MRI：采购精密晶圆对准器和键合机，用于 3D 微纳米机械、电气和光学系统的研究、教育和培训

• 批准号: 1126077
• 负责人: Kevin Turner
• 金额: $ 40万
• 依托单位: University of Pennsylvania
• 依托单位国家: 美国
• 项目类别: Standard Grant
• 财政年份: 2011
• 资助国家: 美国
• 起止时间: 2011-09-01 至 2013-08-31
• 项目状态: 已结题
• 来源: https://www.nsf.gov/awardsearch/showAward?AWD_ID=1126077&HistoricalAwards=false
• 关键词: MRI; Acquisition; Precision; Wafer; Aligner

This Major Research Instrumentation (MRI) grant supports the acquisition of a wafer aligner and bonder system that will be placed in a shared user nanofabrication facility at the University of Pennsylvania. Aligned wafer bonding technology provides the ability to precisely stack and join multiple semiconductor substrates to realize new types of micro- and nano-devices. The technology significantly expands the capability of traditional microfabrication processes based on lithography, deposition, and etching by allowing wafers of various materials and thicknesses that are either patterned or unpatterned to be bonded together. As a result, the technology enables the fabrication of 3D microelectromechanical systems (MEMS), microfluidic platforms, and 3D integrated circuits and optical devices. The wafer bonding system will allow for the precise lateral alignment and bonding of large diameter substrates using several important processes, including direct, anodic, glass-frit, metal, and polymer bonding.

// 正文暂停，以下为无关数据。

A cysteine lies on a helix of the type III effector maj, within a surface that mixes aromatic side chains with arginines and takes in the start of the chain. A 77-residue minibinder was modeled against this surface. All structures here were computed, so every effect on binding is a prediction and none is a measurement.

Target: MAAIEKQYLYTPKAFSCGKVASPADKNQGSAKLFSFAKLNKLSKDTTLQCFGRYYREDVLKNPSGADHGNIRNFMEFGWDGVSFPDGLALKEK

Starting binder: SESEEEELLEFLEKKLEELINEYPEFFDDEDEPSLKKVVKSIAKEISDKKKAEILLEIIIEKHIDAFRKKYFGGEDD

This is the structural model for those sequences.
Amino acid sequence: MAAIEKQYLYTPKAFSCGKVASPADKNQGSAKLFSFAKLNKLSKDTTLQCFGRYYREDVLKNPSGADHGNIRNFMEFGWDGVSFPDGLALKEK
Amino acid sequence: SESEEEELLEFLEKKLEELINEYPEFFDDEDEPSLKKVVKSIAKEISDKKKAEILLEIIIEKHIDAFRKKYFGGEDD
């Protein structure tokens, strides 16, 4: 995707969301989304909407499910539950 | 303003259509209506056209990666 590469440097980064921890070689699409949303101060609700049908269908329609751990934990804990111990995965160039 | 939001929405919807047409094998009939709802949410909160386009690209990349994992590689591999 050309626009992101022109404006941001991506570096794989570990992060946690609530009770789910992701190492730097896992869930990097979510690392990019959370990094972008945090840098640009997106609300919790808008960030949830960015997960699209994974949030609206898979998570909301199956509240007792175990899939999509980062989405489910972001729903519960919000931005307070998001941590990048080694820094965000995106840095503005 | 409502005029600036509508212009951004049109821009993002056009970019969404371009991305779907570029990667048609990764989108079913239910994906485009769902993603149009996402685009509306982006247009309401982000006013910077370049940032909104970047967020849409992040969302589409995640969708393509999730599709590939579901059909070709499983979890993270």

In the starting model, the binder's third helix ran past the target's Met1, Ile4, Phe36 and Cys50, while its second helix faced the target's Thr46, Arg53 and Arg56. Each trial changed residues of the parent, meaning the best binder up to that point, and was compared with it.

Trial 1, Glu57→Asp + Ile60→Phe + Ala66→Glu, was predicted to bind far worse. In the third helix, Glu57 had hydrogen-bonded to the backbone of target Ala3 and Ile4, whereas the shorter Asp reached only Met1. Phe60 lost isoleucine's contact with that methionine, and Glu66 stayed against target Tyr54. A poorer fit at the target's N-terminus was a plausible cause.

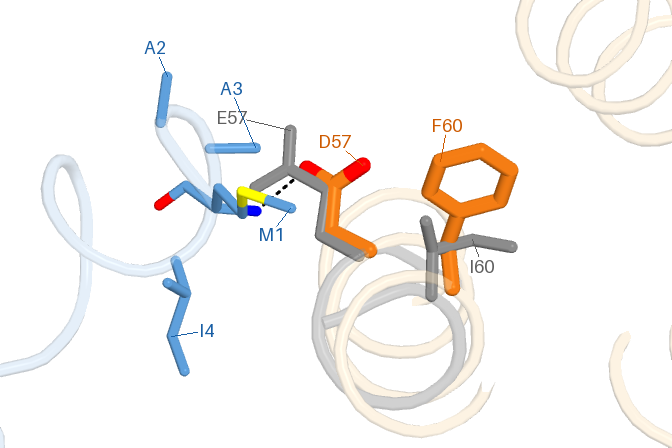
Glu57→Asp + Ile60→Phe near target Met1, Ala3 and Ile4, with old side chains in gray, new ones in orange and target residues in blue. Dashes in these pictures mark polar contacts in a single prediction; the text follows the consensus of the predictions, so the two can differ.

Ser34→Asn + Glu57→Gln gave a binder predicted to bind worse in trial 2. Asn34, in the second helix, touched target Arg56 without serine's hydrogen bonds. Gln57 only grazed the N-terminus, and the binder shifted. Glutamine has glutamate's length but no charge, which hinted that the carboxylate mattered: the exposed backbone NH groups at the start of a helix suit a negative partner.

The acquisition of the wafer aligner and bonder will enhance research capability in multiple areas, including micromechanical devices, small-scale fluidic systems, and the manufacturing of nanoelectronic and optical systems. This wafer aligner and bonder system will broadly impact both the research and training of a diverse body of students and researchers. Tools in the nanofabrication facility can be accessed by users from the University of Pennsylvania as well as users from other academic institutions, of which there are many in the surrounding region, and users from industry. Furthermore, the fabrication facility is used by undergraduate students in their senior projects and in their undergraduate research, as well as graduate students and postdocs from many different academic departments, many of whom will make use of the requested instrumentation. Thus, the tool will provide access to enhanced micro- and nano-manufacturing capability for a broad range of users developing leading edge small-scale devices.

这项主要的研究工具（MRI）赠款支持将收购晶圆对准器和粘液系统，该系统将放置在宾夕法尼亚大学的共享用户纳米制造设施中。 对齐的晶圆键合技术提供了精确堆叠并加入多个半导体底物以实现新型的微型和纳米驱动器的能力。 该技术通过允许各种材料和厚度的晶片将具有图案图案或不公平的各种材料和厚度的晶片结合在一起，从而显着扩展了基于光刻，沉积和蚀刻的传统微加工过程的能力。 结果，该技术可以制造3D微电动系统（MEMS），微流体平台以及3D集成电路和光学设备。 晶圆键合系统将使用多个重要过程，包括直接，阳极，玻璃，金属和聚合物键合，可以确切的横向对齐和键合大直径底物。 获取晶圆对准器和Bonder将增强多个领域的研究能力，包括微机械设备，小规模的流体系统以及纳米电子和光学系统的制造。 这种晶圆的对准器和螺旋体系统将广泛影响各种​​学生和研究人员的研究和培训。宾夕法尼亚大学的用户以及其他学术机构的用户可以访问纳米制造设施中的工具，其周围地区有许多和行业的用户。 此外，本科生在高级项目和本科研究中以及来自许多不同学术部门的研究生和博士后都使用了制造设施，其中许多人将利用所请求的仪器。 因此，该工具将为开发领先的小规模设备的广泛用户提供对增强的微型和纳米制造能力的访问。